The bar and nightclub owners will not be prosecuted as their sales did not amount to 50,000 yuan (US$6,712) - the threshold standard for criminal punishment. They will be fined heavily instead.

"We were unaware of the counterfeit when we bought them," claimed one of the involved bar owners at a recent press meeting. "We bought the booze at a price just slightly lower than regular price."

However, the police doubt the truth of this statement.

Li Xiulin, vice-director of the Tianjin Public Security Bureau, said: "I believe the bar owners knew this booze was illegal and fake but played dumb because they could not resist the temptation of profits."

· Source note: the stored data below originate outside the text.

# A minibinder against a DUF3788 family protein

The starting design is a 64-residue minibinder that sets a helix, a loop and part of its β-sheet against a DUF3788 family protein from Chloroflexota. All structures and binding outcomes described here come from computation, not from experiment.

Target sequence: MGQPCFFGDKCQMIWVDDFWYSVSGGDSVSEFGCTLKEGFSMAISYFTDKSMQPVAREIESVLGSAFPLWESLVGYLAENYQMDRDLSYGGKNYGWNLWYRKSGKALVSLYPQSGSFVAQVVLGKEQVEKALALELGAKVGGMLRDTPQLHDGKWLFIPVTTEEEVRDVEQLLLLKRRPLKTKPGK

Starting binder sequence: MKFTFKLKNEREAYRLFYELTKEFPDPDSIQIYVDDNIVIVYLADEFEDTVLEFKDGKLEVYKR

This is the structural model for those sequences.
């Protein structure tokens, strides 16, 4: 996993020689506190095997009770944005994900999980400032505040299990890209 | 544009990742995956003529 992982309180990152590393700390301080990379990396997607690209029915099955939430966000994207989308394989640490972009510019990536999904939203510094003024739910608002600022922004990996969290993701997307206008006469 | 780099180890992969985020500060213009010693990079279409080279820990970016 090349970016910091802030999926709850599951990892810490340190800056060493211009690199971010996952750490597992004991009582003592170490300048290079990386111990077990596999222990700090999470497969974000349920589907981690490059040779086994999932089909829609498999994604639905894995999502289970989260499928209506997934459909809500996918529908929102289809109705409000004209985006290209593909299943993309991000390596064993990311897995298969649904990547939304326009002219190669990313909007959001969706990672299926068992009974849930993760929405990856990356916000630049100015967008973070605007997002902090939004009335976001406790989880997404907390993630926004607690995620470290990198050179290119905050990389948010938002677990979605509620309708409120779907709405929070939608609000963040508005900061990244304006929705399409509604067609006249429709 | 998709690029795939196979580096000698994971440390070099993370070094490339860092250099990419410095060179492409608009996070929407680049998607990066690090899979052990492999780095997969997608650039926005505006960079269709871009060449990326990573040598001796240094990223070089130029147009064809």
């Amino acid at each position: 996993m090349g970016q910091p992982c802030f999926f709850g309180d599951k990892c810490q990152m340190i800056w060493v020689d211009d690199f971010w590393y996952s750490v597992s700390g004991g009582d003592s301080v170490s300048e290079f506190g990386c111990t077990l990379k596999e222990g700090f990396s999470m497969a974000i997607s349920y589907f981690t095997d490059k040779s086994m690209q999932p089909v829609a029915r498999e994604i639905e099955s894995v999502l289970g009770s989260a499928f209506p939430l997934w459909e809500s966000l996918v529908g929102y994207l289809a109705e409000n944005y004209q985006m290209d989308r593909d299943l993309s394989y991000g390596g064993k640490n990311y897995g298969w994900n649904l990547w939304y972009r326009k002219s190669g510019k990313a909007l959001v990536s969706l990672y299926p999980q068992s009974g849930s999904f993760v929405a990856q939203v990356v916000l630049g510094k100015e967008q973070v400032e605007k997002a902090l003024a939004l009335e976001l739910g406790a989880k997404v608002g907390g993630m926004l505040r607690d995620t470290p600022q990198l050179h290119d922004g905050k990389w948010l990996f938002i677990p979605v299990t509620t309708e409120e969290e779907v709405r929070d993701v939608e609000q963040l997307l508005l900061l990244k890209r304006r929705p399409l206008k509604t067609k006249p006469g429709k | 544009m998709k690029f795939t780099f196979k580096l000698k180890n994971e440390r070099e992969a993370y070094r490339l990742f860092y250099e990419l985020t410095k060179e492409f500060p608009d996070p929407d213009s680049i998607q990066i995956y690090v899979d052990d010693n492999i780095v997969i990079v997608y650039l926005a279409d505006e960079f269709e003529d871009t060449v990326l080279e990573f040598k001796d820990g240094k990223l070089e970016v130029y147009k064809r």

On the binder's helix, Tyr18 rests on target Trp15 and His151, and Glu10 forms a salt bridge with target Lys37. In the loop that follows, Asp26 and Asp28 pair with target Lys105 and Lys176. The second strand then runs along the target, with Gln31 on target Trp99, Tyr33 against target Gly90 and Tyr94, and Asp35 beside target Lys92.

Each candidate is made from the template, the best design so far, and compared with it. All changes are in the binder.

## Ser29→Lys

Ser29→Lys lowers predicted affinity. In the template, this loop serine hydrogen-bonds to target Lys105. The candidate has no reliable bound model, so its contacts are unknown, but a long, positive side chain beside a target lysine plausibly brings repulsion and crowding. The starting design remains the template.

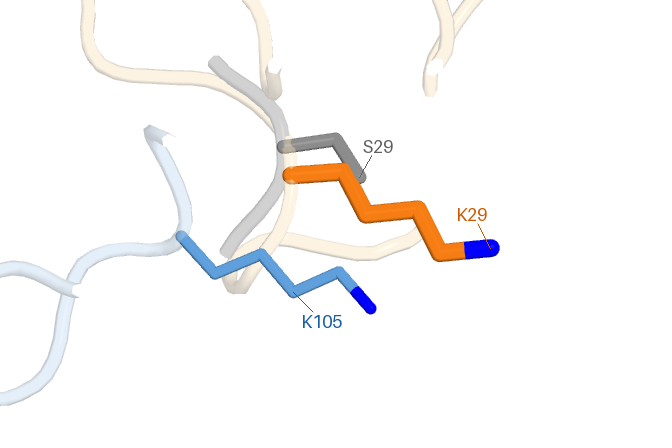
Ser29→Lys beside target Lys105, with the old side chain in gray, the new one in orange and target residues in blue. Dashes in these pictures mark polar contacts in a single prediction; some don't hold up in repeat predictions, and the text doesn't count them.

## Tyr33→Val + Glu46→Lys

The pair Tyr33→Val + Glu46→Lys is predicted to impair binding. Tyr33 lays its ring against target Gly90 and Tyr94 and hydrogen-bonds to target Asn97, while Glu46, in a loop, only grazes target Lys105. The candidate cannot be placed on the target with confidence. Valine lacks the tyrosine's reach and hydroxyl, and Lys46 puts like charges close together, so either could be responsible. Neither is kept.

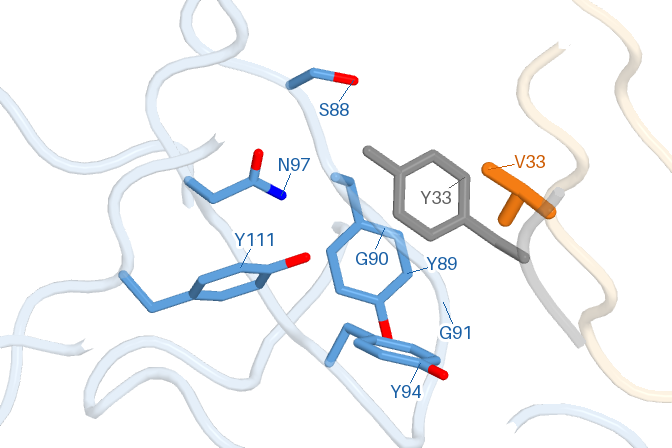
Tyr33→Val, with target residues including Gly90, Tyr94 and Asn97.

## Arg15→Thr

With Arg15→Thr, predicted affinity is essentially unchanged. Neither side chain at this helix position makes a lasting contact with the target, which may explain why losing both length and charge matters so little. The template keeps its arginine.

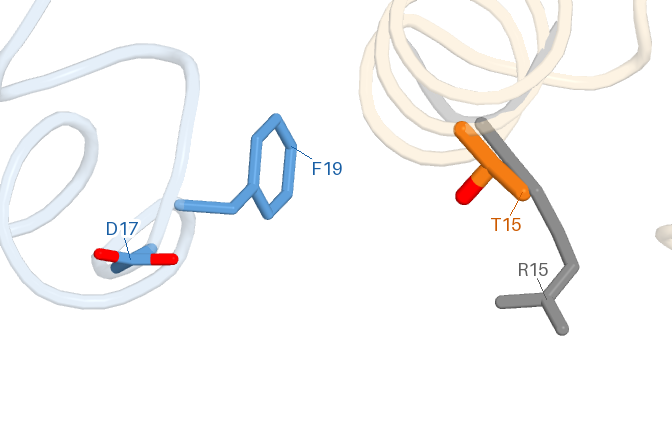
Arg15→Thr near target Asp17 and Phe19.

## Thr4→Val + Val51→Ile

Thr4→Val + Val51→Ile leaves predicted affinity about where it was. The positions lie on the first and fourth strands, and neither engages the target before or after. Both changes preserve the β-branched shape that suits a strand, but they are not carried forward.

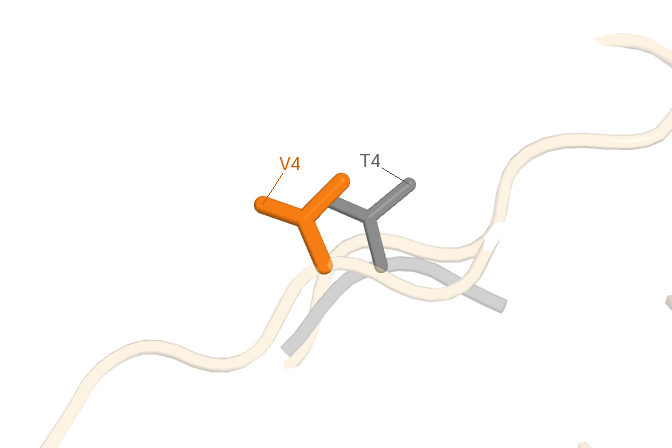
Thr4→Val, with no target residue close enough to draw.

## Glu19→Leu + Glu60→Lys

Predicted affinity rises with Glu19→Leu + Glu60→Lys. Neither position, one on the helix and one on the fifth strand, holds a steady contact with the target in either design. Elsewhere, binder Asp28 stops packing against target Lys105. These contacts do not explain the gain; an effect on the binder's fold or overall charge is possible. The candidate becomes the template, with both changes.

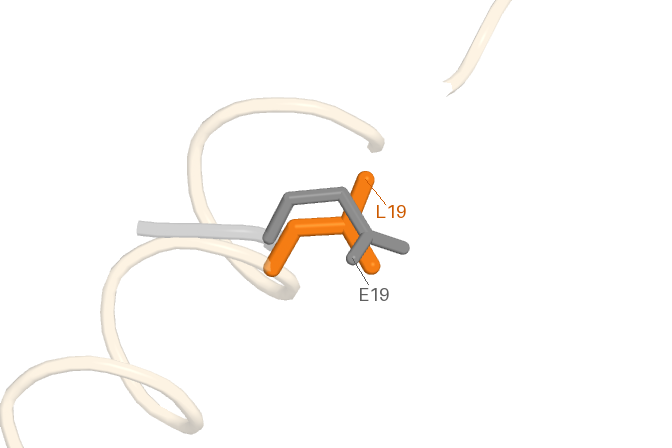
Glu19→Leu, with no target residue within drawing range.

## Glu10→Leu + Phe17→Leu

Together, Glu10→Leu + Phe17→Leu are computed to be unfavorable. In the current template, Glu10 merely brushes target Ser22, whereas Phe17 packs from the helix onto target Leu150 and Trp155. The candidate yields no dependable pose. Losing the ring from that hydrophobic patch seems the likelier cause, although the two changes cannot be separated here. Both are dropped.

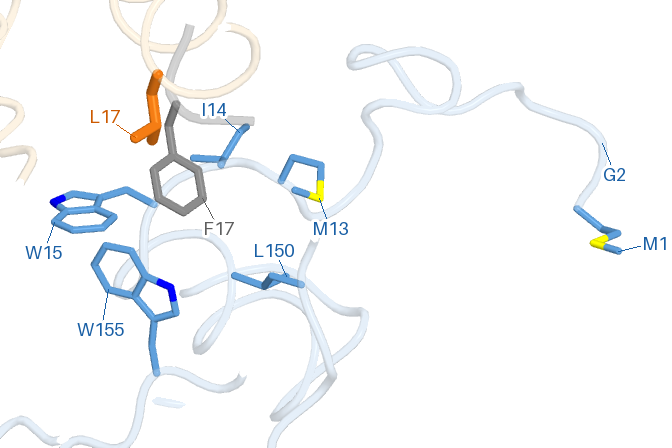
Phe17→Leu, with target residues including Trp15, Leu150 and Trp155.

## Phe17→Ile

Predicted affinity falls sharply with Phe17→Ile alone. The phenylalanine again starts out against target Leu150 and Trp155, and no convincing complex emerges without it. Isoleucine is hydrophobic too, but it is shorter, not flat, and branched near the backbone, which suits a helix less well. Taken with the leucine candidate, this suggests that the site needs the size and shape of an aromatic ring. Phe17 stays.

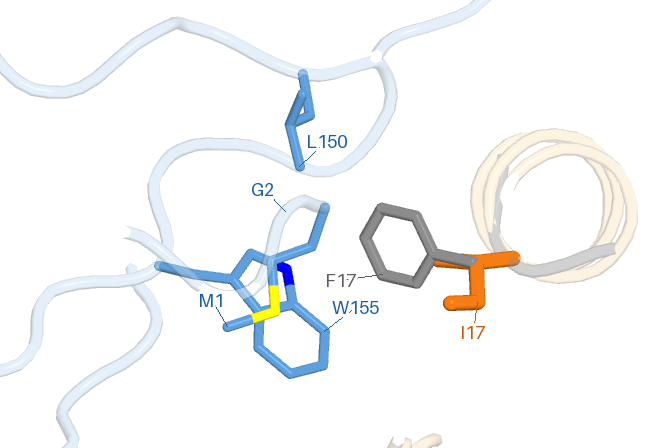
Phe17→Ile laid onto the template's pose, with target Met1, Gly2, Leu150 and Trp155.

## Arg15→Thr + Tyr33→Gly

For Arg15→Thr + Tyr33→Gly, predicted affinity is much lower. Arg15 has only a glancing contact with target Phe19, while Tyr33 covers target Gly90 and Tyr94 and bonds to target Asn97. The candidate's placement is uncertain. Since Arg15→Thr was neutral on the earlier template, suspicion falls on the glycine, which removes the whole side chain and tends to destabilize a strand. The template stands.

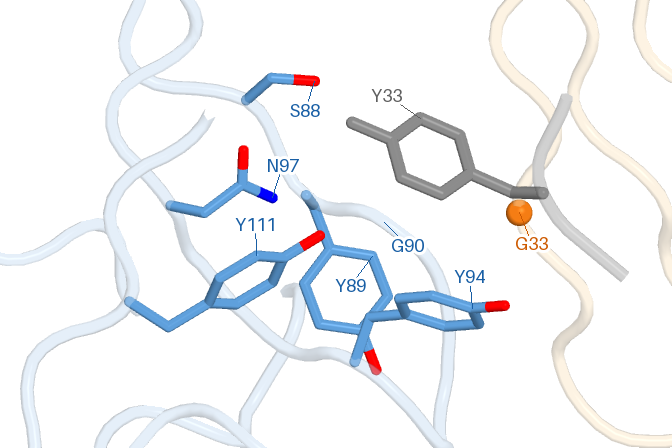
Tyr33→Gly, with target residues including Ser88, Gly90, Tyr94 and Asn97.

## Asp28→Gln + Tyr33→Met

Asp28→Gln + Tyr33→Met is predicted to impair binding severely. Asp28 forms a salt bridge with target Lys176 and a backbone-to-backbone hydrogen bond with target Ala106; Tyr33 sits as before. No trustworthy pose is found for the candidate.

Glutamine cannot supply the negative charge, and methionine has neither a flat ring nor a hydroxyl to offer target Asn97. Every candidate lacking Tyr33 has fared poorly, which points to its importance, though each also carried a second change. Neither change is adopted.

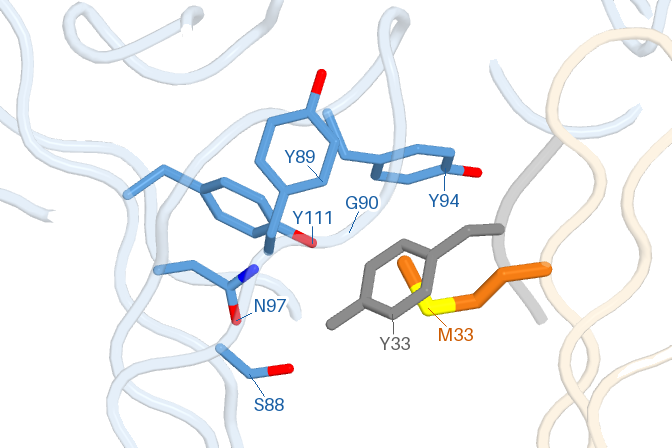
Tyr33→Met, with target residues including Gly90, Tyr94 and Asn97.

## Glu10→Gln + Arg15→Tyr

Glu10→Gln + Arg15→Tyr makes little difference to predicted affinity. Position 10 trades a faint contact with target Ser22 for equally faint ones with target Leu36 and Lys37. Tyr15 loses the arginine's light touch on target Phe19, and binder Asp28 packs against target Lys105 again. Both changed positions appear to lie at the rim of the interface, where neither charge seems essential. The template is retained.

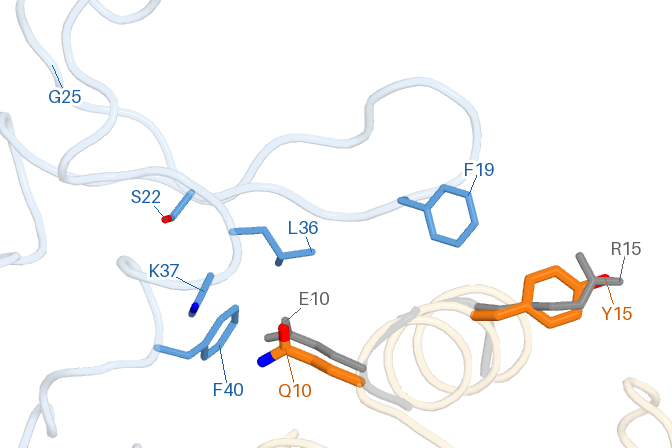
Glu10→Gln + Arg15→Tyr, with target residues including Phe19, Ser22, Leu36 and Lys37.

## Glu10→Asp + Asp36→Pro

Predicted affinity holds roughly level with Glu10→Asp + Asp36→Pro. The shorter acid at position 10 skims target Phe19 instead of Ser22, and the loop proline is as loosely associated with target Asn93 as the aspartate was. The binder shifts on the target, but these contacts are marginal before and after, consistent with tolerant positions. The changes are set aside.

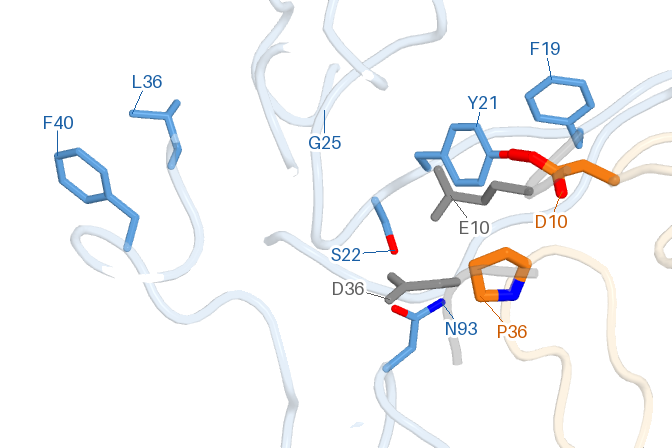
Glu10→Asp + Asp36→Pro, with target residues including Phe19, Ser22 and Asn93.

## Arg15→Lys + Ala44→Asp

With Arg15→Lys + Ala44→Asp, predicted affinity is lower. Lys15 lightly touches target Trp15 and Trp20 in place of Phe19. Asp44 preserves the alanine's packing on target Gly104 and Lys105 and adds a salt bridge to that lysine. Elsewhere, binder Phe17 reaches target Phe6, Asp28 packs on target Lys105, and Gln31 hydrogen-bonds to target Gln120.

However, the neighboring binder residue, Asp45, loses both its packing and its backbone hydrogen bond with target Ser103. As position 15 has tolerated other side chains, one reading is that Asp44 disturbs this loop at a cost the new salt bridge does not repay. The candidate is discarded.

Detecting the source of the fake liquor, Tianjin police passed the information and material to Zhongshan police in March.

After three months of investigations, the police in Zhongshan solved the case.

Lai said he sold the fake booze at 45 yuan (US$5.60) a bottle on average and only earned 4 to 5 yuan (50 to 60 US cents) per bottle.

Lai and the other seven suspects are facing heavy punishment due to the huge amount of money they made.

According to the Criminal Law of the People's Republic of China, any producer or seller who commits the crime of manufacturing or selling fake goods with a sales amount of not less than 2 million yuan (US$247,000) is to be sentenced to 15 years or life imprisonment, plus a fine.

The police will continue their probe as the sources of the raw liquor have not been identified.

"It is a nationwide crime network and we've got to get rid of it," said Zhang Junjie, vice-director of the Zhongshan Police Economic Crimes Investigation Department.

Zhang said Zhongshan authorities will pass information to police in other areas after a further investigation.

Lai's case was listed as one of the top 50 supervised by the Ministry of Public Security in the nationwide Mountain Eagle Operation that began in November 2004 to crack down on trademark violations.

By the end of July, police around the country had solved 1,804 intellectual property rights violation cases with a sales volume of more than 1.3 billion yuan (US$173 million) and seized 3,667 suspects in the Mountain Eagle Operation.